As is obvious from the results of Table 1 and Table 2, a chlorogenic acid-containing material having less disagreeable taste and less unpleasant odor can be obtained using the method of the present invention.

Claims

1. A method for production of a chlorogenic acid-containing material, comprising contacting a coffee bean extract (A) with a mixture of a water-miscible organic solvent (B) and water (C), under such conditions that the mass ratio of the components (B) and (C) obtained after the mixture is mixed with the component (A) becomes 70/30 to 99.5/0.5; and recovering a solid portion.

2. The method for production of a chlorogenic acid-containing material according to claim 1, wherein the coffee bean extract (A) is originating from green coffee beans or lightly roasted coffee beans having an L value of 30 or greater.

3. The method for production of a chlorogenic acid-containing material according to claim 1 or 2, wherein the content of chlorogenic acids contained in the total of the components (A), (B) and (C), upon contacting the coffee bean extract (A) with a mixture of the water-miscible organic solvent (B) and water (C), is 1.2% by mass or greater.

4. The method for production of a chlorogenic acid-containing material according to any one of claims 1 to 3, wherein the water-miscible solvent (B) is an alcohol.

5. The method for production of a chlorogenic acid-containing material according to any one of claims 1 to 4, wherein a powdered solid is added as a dispersant upon performing the contact with the mixture of the water-miscible solvent (B) and water (C); and the solid portion is recovered later.

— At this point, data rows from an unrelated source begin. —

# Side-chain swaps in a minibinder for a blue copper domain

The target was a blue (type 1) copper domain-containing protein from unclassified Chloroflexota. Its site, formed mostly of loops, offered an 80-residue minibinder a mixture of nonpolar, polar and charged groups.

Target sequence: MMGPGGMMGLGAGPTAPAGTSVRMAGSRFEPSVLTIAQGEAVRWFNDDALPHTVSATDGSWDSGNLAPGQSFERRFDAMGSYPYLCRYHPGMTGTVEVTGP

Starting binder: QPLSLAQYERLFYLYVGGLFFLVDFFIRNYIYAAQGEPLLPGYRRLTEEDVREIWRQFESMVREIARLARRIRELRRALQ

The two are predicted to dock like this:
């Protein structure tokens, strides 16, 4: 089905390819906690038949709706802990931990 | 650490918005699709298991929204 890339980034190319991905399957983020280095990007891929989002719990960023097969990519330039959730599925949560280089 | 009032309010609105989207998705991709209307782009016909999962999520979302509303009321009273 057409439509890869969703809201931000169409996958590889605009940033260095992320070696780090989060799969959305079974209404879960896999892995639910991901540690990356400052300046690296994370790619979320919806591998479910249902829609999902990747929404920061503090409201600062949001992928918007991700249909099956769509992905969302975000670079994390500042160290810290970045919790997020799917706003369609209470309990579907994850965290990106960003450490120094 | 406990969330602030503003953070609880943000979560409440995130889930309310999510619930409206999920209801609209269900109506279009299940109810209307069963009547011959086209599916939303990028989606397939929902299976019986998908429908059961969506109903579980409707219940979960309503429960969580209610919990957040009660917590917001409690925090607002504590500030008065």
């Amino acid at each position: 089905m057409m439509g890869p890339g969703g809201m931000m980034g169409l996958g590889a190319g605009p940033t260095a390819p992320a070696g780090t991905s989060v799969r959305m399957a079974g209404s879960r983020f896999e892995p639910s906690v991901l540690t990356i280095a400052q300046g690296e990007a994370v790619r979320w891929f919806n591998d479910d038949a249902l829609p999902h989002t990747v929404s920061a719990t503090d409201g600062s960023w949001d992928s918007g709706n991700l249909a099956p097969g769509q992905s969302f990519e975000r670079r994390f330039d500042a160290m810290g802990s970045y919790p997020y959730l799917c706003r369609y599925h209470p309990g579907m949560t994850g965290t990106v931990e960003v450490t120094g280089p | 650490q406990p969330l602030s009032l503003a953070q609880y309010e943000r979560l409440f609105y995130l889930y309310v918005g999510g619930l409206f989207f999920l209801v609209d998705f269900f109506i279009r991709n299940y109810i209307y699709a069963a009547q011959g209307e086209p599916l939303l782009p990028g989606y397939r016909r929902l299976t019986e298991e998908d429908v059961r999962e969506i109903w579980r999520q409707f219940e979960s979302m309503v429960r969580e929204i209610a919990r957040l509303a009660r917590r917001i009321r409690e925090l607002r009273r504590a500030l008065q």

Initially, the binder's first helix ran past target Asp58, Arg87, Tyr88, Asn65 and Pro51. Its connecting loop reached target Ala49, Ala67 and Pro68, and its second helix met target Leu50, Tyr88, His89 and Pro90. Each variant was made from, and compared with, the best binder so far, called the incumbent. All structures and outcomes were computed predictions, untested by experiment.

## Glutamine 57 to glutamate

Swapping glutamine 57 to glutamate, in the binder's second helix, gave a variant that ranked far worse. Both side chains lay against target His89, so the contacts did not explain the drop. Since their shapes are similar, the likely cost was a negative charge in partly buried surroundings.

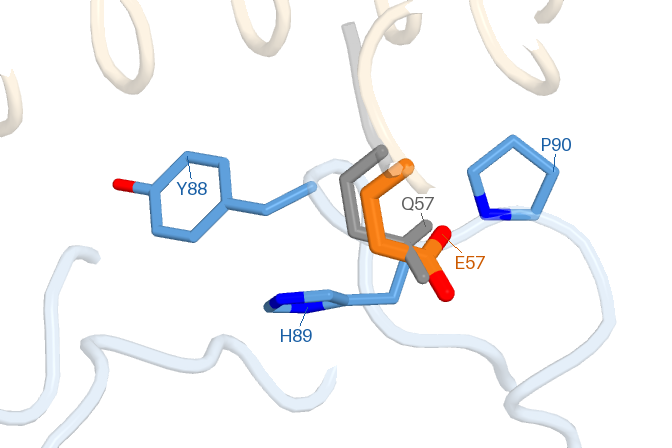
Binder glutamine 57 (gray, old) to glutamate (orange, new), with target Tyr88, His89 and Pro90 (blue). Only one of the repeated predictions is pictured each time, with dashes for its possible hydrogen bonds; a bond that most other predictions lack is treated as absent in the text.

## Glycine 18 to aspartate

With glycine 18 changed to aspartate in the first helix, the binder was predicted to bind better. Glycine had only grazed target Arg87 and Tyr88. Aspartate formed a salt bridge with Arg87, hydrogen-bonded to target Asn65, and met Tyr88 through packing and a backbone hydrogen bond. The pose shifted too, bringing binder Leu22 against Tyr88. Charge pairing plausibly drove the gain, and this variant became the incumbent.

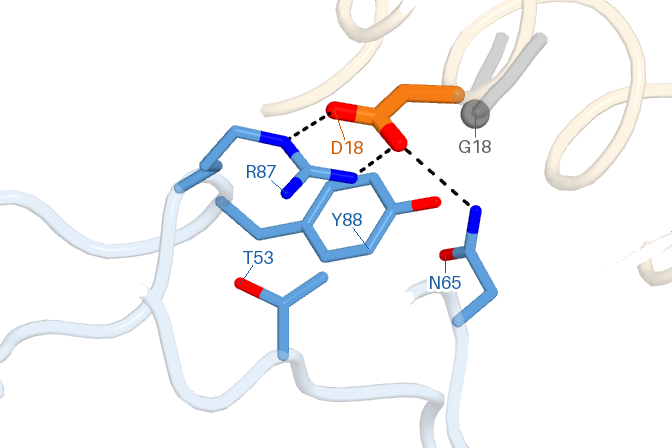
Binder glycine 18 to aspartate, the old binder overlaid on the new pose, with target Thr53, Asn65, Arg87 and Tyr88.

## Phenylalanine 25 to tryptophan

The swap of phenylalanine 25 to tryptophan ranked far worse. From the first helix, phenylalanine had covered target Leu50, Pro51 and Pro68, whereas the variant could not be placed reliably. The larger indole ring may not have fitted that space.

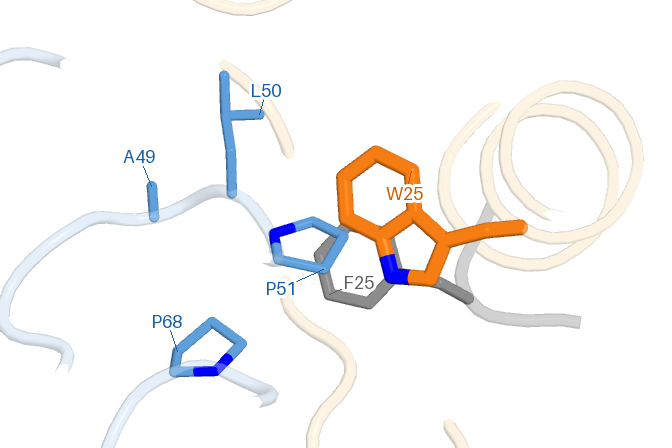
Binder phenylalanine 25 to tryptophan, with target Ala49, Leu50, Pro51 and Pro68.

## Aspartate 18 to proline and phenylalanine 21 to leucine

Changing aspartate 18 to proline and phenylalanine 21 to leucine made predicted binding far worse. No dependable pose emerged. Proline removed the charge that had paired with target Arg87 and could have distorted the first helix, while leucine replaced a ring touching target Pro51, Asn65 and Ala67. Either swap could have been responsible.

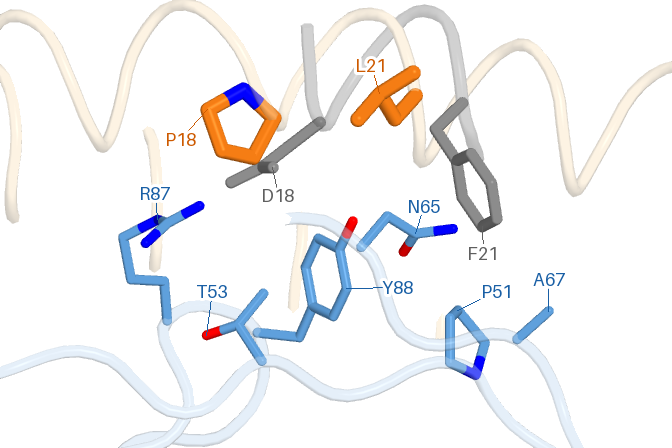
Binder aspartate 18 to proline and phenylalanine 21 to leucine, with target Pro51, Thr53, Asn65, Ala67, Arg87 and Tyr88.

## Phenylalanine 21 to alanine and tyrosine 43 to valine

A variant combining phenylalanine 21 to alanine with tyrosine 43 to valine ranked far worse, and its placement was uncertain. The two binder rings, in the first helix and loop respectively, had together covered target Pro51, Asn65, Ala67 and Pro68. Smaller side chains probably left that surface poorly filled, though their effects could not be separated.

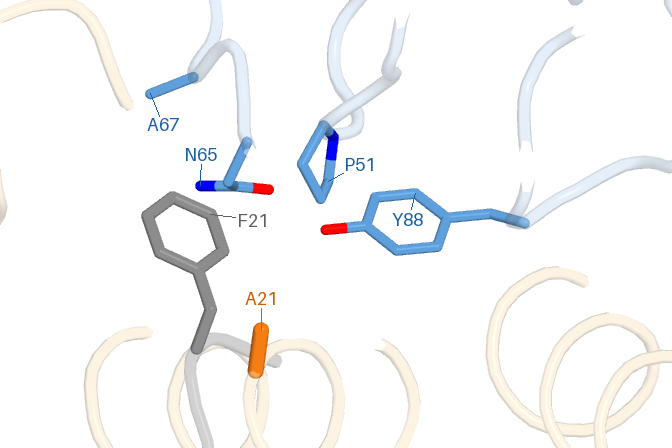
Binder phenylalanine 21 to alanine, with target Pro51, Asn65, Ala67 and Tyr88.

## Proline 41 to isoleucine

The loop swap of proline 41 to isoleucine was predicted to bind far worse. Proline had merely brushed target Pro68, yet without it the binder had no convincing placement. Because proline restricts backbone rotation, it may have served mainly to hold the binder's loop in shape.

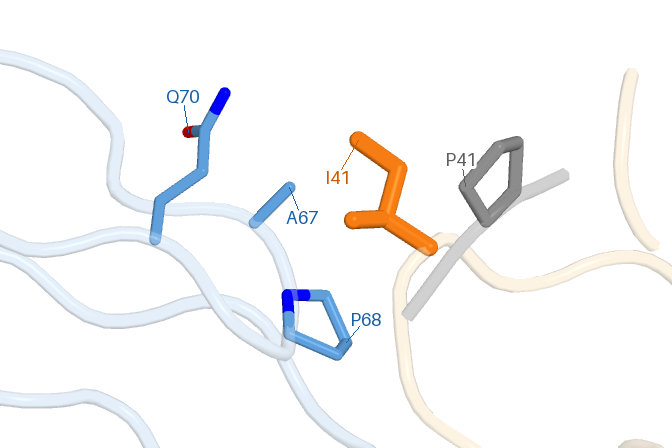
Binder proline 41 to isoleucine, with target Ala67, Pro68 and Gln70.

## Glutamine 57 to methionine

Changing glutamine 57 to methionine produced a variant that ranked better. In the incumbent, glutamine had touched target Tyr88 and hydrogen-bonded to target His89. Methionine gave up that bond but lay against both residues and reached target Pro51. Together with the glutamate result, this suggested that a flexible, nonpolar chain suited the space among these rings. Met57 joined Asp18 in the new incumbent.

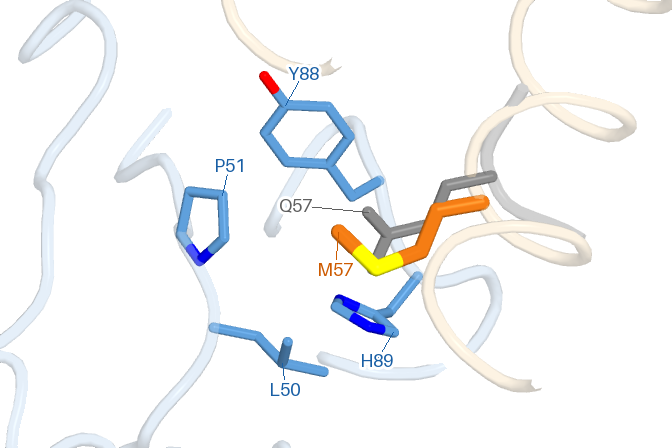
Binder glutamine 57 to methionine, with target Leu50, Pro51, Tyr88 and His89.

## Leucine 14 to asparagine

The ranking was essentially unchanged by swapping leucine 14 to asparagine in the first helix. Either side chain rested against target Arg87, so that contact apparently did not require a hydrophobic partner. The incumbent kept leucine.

6. The method for production of a chlorogenic acid-containing material according to any one of claims 1 to 5, wherein water (C) or a mixture having a mass ratio of water-miscible solvent (B)/water (C) of 5/95 or greater and less than 70/30 is added to the recovered solid portion, to dissolve the solid portion or to extract chlorogenic acids.

7. A food product prepared using the chlorogenic acid-containing material produced by the method according to any one of claims 1 to 6, the product containing 0.005 to 10% by mass of chlorogenic acids.